> **What needs to be done**: From the line that contains "In the starting" through the line that contains "Proline in place of Tyr25, with", output every line of the listing below exactly and leave out all the rest.

**** Data supplied

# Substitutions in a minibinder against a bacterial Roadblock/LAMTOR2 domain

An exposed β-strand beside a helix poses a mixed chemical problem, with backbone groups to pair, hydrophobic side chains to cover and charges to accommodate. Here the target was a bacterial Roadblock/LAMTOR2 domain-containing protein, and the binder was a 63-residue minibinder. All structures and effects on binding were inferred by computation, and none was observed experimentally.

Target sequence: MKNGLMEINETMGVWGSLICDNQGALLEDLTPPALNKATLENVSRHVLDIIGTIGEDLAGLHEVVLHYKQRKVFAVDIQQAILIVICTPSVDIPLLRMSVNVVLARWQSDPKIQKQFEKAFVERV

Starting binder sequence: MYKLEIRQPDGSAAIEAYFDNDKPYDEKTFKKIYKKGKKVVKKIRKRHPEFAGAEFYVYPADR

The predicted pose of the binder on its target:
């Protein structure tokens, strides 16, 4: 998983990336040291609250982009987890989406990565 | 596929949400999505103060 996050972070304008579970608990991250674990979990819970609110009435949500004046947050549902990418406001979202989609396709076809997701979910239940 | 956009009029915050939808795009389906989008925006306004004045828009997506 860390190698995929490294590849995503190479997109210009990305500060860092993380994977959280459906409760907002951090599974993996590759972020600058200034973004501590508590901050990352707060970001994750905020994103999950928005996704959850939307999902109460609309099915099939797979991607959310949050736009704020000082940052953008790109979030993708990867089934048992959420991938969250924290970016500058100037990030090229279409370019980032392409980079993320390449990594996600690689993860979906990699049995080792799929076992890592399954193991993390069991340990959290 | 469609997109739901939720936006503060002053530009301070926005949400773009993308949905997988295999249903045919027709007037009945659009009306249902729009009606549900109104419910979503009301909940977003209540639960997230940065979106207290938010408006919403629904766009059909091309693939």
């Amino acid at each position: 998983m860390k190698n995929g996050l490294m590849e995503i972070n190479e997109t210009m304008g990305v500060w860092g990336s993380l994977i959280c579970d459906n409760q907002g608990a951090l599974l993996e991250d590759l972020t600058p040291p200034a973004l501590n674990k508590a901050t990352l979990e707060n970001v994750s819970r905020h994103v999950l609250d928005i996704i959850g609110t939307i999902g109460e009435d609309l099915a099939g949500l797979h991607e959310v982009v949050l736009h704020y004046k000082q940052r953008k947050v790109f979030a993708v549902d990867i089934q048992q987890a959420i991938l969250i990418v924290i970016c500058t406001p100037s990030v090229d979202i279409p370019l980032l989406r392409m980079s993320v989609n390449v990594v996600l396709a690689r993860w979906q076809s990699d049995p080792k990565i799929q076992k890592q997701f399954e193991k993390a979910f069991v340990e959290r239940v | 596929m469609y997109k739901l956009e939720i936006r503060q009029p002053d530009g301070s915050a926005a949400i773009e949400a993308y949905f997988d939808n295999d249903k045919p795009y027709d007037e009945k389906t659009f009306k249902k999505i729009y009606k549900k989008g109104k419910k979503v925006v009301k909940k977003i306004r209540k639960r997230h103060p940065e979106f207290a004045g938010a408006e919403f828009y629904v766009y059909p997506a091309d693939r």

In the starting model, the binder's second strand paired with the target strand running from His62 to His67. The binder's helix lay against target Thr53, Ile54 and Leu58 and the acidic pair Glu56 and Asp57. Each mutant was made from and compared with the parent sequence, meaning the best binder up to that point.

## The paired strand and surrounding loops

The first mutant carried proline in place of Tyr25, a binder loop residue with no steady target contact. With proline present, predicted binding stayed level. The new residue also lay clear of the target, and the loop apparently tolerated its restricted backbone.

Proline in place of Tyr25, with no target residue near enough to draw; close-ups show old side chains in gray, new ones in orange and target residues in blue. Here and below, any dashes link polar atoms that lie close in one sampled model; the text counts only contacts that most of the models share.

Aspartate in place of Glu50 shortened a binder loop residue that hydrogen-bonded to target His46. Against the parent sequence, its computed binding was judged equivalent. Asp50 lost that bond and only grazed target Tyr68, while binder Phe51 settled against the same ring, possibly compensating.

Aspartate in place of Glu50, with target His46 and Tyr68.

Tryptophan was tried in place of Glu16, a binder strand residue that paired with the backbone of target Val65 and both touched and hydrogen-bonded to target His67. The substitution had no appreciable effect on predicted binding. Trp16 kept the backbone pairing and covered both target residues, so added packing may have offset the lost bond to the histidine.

********

> **Answer for the task**:
In the starting model, the binder's second strand paired with the target strand running from His62 to His67. The binder's helix lay against target Thr53, Ile54 and Leu58 and the acidic pair Glu56 and Asp57. Each mutant was made from and compared with the parent sequence, meaning the best binder up to that point.

## The paired strand and surrounding loops

The first mutant carried proline in place of Tyr25, a binder loop residue with no steady target contact. With proline present, predicted binding stayed level. The new residue also lay clear of the target, and the loop apparently tolerated its restricted backbone.

Proline in place of Tyr25, with no target residue near enough to draw; close-ups show old side chains in gray, new ones in orange and target residues in blue. Here and below, any dashes link polar atoms that lie close in one sampled model; the text counts only contacts that most of the models share.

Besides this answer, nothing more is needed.